Ambasciatore Faganello, che significato assume questa giornata all’insegna dell’italianità in Irlanda?
«Devo dire che è una giornata importante. La presenza di Nave Etna della Marina Militare Italiana, che si trova qui ormai da due giorni, è significativa perché la diplomazia navale è uno strumento molto importante: collega le popolazioni, i governi e le autorità. È quindi uno strumento molto utile per noi.»
Perché la presenza della Marina Militare assume un valore particolare proprio a Dublino?
«Dublino è una città con una storia e una tradizione legate al mare. Per questo la presenza di una nave italiana qui è particolarmente appropriata.»
Nave Etna non è soltanto una presenza istituzionale: a bordo si stanno formando i futuri ufficiali della Marina. Quanto è importante questa componente della missione?
«Su questa nave si svolge anche un’importante attività di formazione. Ci sono 130 allievi dell’Accademia Navale di Livorno e questa esperienza offre un’occasione fondamentale per la preparazione dei futuri ufficiali della Marina Militare Italiana.»
Nel suo discorso ha collegato la presenza di Nave Etna anche al tema della sicurezza marittima europea. Qual è il significato di questo passaggio?
«È un’ottima occasione che si inserisce anche nel contesto della Presidenza irlandese dell’Unione Europea, che ha tra i propri focus quello della sicurezza marittima. Anche da questo punto di vista la presenza della nave rappresenta per noi uno strumento per sviluppare ulteriormente i rapporti in questo ambito.»
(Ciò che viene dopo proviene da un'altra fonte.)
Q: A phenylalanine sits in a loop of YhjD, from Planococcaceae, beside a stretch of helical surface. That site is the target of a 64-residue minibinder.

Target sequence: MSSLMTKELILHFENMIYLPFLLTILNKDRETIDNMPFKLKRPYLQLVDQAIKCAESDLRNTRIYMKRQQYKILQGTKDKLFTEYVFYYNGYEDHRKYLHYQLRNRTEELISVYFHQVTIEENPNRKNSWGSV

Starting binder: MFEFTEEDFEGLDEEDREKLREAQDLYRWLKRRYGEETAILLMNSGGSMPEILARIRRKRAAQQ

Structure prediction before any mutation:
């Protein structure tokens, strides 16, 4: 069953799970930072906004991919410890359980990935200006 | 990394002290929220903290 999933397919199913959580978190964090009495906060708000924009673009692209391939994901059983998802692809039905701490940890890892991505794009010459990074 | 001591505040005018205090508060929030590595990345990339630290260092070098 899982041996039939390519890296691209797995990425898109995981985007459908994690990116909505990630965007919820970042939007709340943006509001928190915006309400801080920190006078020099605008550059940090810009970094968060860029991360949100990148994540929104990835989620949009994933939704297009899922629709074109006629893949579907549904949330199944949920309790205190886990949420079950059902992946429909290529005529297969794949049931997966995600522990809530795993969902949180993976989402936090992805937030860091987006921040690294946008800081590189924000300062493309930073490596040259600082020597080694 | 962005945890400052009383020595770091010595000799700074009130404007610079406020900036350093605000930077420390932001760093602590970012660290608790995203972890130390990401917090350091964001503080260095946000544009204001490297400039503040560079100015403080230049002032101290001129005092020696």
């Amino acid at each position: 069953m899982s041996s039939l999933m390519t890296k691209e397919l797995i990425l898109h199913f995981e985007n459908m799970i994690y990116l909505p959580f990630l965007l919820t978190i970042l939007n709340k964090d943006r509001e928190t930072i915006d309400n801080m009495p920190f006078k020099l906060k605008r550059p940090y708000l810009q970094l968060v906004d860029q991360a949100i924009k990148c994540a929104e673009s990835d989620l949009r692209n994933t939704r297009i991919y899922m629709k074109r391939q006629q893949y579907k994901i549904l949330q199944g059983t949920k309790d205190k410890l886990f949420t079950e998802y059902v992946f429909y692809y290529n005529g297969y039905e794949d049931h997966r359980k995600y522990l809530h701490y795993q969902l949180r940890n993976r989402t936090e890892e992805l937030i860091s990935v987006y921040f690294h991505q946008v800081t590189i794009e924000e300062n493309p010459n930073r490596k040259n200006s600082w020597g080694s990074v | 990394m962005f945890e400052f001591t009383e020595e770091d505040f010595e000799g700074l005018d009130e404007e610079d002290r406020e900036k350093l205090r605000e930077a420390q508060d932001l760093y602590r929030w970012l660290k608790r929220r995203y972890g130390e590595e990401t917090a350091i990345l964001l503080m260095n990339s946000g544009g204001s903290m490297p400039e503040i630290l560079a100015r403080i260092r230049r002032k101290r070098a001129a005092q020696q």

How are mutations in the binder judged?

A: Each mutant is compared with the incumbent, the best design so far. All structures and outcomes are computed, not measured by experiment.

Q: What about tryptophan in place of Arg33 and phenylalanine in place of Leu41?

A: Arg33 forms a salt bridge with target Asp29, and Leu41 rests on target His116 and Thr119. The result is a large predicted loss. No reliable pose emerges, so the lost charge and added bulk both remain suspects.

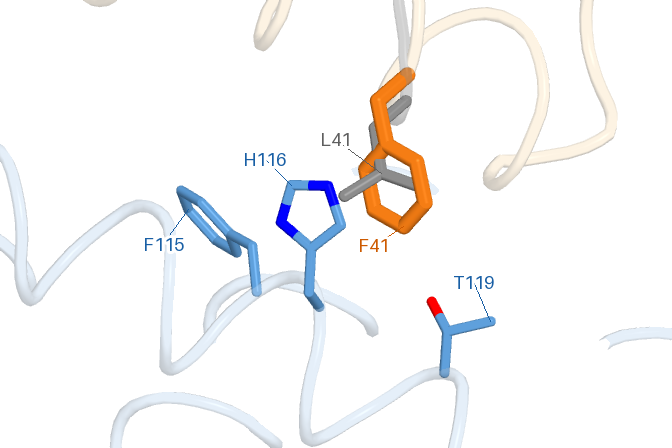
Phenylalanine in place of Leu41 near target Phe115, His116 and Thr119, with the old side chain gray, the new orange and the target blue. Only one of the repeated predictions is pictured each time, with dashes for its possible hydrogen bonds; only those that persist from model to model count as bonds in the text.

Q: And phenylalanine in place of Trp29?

Nel suo intervento ha parlato anche di infrastrutture marittime critiche e libertà di navigazione. Perché sono temi così centrali oggi?
«La salvaguardia delle infrastrutture marittime critiche e la tutela della libertà di navigazione sono fondamentali per garantire la sicurezza, la stabilità e la prosperità dell’Europa. In un contesto geopolitico in continua evoluzione, è importante rafforzare la resilienza e la cooperazione europea nell’affrontare le nuove sfide.»
Lei ha avuto modo di visitare personalmente Nave Etna e incontrare gli allievi. Che esperienza è stata?
«Ho avuto l’occasione di visitare la nave e successivamente di incontrare alcuni degli allievi. Per me è stata un’occasione unica.»
È un’esperienza che aveva già vissuto durante altri incarichi diplomatici all’estero?
«Sì, ho avuto esperienze simili durante miei precedenti incarichi all’estero, in occasione della presenza di altre navi italiane. Sono sempre momenti molto apprezzati.»
Che cosa rappresentano questi momenti per gli italiani che vivono lontano dall’Italia?
«Sono occasioni di incontro e di gioia per la comunità italiana, ma anche per il Paese ospitante. È questo uno degli aspetti che rende queste visite particolarmente significative.»
Se dovesse racchiudere in un messaggio il significato della presenza di Nave Etna a Dublino, quale sceglierebbe?
«È un momento di incontro tra la comunità italiana e il Paese ospitante, oltre che un’occasione per sviluppare i nostri rapporti. È stata, e continua a essere, una serata molto importante e significativa.»